**Activity:** Write down nothing except how many lines in the entries contain "sequence".

Dataset items
[Start of Attachment]

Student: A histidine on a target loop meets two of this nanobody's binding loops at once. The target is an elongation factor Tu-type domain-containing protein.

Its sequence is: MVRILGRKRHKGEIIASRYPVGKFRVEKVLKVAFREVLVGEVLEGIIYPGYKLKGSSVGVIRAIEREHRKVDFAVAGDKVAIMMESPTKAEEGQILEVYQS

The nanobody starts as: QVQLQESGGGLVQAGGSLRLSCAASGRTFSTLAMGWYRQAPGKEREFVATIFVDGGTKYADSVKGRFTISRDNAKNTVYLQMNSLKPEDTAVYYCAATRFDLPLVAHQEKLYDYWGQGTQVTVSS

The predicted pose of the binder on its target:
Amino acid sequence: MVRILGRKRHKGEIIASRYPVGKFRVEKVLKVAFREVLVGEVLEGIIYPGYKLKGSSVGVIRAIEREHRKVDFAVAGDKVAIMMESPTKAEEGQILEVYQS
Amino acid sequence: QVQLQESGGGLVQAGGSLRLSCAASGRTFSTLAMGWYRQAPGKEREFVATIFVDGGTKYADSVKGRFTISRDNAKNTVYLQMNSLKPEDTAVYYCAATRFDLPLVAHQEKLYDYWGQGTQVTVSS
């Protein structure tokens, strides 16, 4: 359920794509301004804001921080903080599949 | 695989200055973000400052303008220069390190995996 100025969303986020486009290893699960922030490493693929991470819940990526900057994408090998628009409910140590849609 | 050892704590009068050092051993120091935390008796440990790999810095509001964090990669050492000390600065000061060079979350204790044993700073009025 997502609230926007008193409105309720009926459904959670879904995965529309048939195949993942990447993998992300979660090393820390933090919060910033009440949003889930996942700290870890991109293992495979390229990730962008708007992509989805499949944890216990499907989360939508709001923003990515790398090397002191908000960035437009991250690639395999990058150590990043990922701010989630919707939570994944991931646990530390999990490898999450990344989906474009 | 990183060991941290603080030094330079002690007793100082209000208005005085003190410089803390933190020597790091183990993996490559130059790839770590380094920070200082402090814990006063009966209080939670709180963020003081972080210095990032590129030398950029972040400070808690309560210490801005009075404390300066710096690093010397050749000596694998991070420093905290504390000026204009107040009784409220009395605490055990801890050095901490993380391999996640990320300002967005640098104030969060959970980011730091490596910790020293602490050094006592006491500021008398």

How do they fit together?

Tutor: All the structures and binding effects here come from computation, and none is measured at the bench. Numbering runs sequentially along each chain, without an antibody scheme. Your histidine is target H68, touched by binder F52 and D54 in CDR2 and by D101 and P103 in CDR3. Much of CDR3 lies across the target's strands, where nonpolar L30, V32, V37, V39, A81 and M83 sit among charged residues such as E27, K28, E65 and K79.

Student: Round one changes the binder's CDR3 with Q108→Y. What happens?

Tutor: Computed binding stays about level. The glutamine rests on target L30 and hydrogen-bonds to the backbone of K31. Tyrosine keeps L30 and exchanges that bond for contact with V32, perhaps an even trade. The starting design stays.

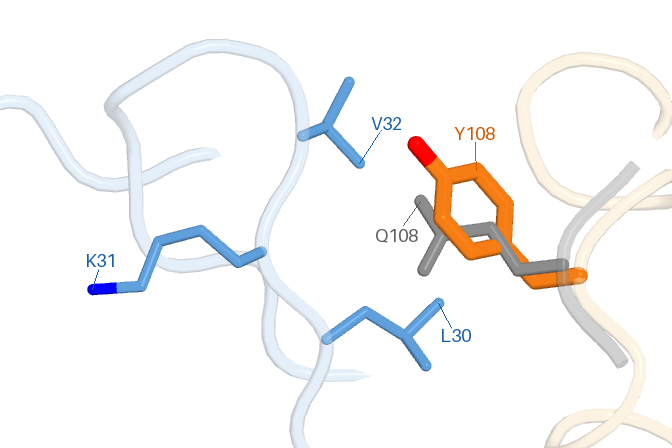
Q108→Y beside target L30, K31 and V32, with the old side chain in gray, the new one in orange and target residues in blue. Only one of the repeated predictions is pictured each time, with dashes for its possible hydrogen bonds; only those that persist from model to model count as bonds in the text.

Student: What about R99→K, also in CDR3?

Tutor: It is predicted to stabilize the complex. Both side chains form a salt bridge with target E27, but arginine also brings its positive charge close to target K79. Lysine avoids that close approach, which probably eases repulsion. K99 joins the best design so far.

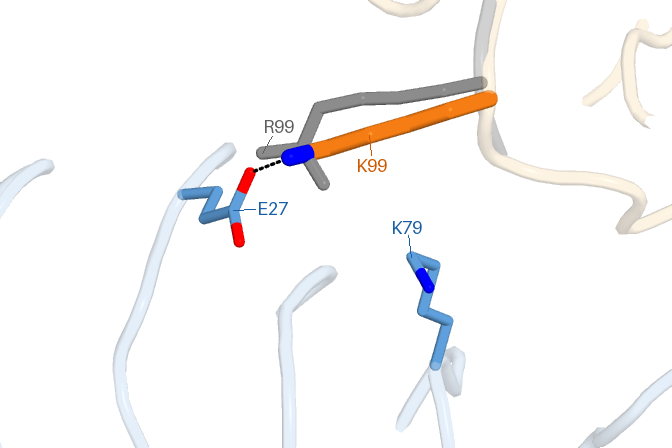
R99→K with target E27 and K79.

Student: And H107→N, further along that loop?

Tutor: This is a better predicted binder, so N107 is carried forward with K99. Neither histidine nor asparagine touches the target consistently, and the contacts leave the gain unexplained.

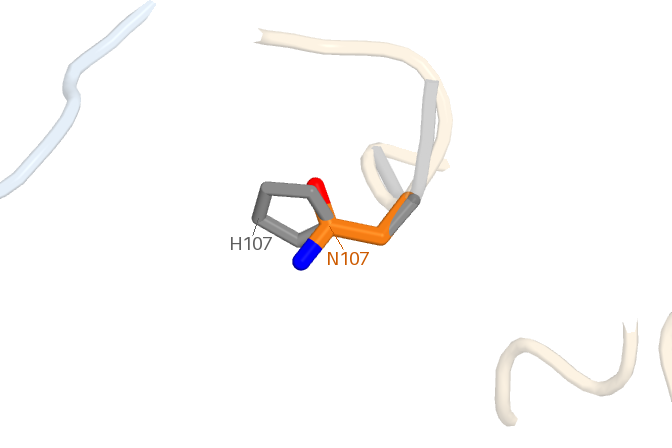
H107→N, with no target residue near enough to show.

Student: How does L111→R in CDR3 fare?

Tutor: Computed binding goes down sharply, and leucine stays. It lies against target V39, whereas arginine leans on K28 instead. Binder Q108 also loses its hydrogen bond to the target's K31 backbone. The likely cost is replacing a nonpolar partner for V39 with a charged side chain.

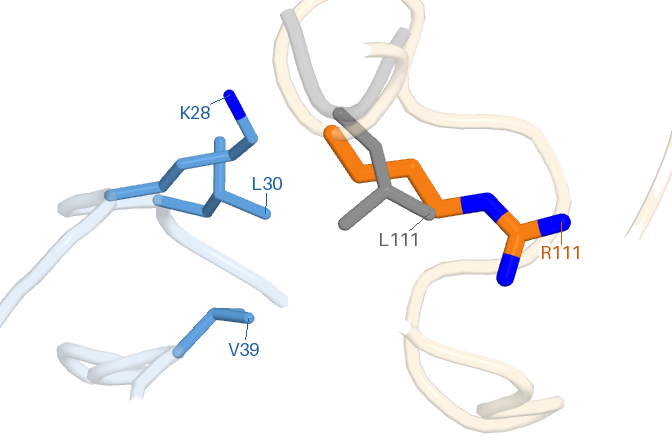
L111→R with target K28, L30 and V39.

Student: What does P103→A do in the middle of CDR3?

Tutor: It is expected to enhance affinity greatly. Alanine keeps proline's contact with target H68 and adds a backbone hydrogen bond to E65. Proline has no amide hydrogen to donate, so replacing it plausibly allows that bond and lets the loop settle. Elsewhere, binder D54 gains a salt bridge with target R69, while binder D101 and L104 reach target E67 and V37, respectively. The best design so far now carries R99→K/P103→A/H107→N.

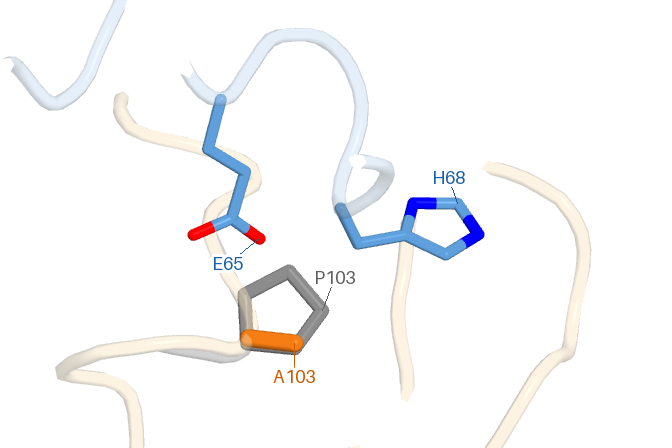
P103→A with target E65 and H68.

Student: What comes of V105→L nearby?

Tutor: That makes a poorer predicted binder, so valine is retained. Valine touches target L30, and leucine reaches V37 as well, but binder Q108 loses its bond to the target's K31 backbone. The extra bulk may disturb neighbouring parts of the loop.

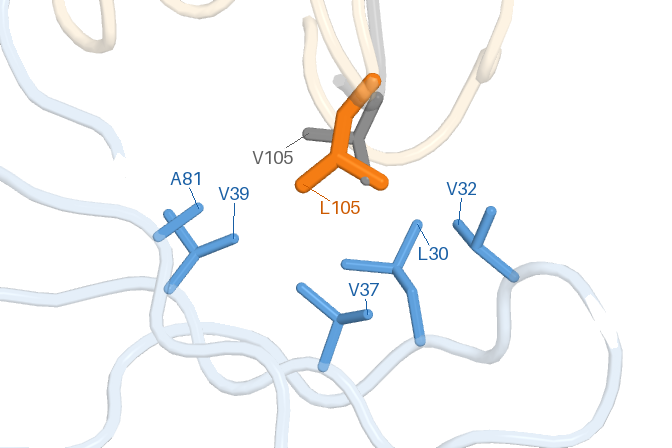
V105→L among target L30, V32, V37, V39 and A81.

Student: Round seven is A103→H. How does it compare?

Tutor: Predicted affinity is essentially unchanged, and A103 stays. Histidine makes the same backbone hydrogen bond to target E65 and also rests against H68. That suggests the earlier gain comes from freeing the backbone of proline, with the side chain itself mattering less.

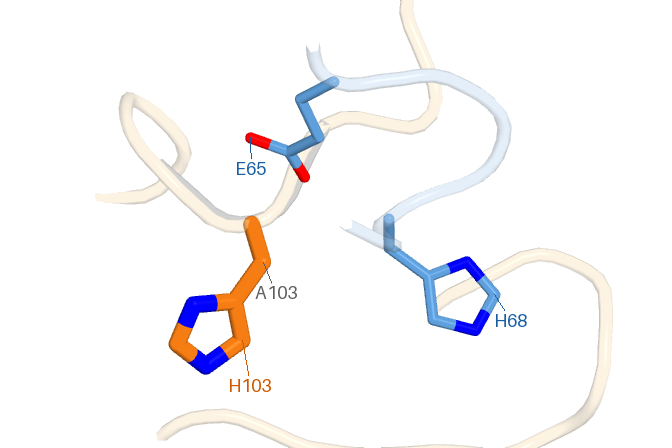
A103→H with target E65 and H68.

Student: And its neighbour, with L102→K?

[End of Attachment]

**Result for this exercise:** 3